Thursday, June 28, 2018

40 Percent of Employees of Russian Central Government Now Over 50; Regional and Local Ones Far Younger


Paul Goble

            Staunton, June 27 -- From 48 to 68 percent of Russian government employees at all levels are between 30 and 49; but almost 40 percent of all federal employees are above 50, while only 20 percent of municipal workers and 13 bureaucrats in the regions are members of that age cohort, according to a new study.

            Because of the very different life experiences of these groups given the radical changes in Russia over the last 40 years – older workers well remember Soviet times and were formed by them while younger works came of age either in the 1990s or under Vladimir Putin – these cohorts have an uneasy relationship with one another.

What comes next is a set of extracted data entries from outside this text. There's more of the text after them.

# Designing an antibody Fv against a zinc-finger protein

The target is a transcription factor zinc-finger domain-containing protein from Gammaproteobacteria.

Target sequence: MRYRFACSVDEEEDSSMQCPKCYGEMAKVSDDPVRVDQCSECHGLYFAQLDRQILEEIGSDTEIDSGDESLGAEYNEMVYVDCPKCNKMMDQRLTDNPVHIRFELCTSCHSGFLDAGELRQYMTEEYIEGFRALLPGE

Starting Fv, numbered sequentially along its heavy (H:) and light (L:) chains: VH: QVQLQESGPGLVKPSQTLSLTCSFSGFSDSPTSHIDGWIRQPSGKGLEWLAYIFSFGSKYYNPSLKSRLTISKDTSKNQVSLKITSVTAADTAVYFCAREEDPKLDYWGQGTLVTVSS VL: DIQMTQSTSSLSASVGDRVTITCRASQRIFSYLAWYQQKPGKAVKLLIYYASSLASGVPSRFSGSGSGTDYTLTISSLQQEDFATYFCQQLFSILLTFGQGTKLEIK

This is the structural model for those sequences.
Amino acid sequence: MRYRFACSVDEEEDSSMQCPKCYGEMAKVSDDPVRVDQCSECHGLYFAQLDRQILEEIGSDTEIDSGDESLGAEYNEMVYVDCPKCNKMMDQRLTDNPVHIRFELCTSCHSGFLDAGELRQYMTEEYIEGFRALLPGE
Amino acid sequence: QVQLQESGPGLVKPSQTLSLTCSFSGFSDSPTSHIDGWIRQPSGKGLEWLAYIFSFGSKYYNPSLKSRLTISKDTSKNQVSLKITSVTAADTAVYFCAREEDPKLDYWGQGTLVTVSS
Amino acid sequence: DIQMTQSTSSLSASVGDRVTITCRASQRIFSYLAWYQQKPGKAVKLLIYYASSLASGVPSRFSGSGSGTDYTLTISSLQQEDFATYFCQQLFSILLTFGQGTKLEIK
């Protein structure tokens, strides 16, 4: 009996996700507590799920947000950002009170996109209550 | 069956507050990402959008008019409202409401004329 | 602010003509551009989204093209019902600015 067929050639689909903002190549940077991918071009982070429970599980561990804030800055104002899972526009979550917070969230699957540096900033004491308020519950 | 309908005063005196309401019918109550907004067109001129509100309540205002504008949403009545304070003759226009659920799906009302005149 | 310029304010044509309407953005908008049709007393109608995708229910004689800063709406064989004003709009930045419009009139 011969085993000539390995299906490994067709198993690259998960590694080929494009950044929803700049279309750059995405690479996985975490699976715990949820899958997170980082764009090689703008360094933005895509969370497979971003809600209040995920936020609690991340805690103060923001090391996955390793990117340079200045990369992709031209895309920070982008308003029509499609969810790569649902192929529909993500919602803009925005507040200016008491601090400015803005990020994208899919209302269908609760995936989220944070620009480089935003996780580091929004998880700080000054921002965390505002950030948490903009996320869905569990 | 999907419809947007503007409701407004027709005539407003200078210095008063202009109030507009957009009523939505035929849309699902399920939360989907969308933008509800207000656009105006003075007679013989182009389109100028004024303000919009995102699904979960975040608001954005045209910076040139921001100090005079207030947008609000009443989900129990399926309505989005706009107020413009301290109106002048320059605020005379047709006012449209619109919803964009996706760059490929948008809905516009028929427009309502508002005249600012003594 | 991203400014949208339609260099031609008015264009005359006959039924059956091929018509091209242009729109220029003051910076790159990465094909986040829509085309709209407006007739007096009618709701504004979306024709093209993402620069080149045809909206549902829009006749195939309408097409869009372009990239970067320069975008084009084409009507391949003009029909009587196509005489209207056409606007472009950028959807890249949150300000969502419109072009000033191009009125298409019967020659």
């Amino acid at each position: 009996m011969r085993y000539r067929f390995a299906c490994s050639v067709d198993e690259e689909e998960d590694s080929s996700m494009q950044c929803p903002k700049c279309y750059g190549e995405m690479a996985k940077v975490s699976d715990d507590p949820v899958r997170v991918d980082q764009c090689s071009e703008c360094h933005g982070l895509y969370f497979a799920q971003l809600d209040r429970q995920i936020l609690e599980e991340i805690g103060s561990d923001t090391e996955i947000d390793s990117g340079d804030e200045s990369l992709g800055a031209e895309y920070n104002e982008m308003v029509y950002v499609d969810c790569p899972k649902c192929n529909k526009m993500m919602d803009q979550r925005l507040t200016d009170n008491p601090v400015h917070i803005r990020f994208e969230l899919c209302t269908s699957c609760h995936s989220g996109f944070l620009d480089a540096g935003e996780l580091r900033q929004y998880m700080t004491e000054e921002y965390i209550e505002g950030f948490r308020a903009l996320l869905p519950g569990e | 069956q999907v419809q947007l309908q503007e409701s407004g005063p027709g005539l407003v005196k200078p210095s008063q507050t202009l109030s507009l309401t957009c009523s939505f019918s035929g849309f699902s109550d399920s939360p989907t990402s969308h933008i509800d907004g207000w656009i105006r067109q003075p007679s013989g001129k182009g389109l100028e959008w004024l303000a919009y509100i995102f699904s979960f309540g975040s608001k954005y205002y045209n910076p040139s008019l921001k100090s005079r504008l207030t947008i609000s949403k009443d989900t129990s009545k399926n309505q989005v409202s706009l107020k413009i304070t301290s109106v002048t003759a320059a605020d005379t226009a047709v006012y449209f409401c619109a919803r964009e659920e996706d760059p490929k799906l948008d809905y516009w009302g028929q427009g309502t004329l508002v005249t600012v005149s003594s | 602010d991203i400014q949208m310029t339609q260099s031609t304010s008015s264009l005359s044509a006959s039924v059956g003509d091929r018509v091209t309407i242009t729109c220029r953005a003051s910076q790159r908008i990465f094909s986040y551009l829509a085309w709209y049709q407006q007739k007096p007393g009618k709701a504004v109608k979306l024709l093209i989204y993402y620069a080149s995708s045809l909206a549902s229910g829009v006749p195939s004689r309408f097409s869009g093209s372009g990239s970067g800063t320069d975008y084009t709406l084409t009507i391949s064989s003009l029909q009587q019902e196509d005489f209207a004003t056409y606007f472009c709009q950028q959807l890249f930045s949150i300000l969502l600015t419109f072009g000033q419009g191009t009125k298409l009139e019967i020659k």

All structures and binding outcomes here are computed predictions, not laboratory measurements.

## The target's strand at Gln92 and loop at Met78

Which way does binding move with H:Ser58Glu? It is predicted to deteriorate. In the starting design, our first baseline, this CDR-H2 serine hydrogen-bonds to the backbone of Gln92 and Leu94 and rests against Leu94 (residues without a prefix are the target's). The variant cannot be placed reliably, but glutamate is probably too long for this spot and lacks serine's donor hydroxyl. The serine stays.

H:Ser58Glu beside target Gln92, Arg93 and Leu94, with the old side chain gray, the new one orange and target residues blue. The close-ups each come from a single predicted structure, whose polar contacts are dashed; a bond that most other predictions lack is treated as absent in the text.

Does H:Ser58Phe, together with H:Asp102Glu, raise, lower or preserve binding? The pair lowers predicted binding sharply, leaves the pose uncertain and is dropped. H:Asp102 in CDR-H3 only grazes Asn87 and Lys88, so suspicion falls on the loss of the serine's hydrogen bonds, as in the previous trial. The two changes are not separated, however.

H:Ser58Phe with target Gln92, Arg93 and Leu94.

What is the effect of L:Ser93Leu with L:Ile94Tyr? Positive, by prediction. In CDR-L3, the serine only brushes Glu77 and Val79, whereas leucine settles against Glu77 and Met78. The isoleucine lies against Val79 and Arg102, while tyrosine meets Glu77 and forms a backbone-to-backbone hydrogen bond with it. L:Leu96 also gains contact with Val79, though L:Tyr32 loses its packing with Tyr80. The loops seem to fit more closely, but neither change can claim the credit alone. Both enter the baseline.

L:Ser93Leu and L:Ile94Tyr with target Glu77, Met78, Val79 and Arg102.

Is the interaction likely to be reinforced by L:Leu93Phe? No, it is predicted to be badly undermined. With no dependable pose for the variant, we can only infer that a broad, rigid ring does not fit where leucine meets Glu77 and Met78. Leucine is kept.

            Indeed, the study by Natalya Ivanova of the Higher School of Economics and Irina Shvanova of the Russian Academy of Economics and State Service says, many younger workers view their elders as “ballast” who are no longer effective as bureaucrats and are blocking their own paths upward.

            It appeared recently as “The Career of Government Employees of Older Age Groups” (in Russian) in Voprosy gosudarstvennogo i munitsipalnogo upravleniya, no. 1 (2018):126-139 at publications.hse.ru/articles/218708810 and has now been summarized at iq.hse.ru/news/220947613.html).

            The share of the oldest government employees, those over 60, varied even more widely than this larger divide, with “almost six percent” of federal employees now over that age, while only 1.7 percent of bureaucrats at the regional level were 60 or above, Ivanova and Shavnova say.

            Older government employees have a lot to offer if they are used as advisors and mentors, the scholars say, rather than in line positions, an arrangement that allows them to cope with declining health, their slower adaptation to change and new technologies, and the attitudes of younger workers.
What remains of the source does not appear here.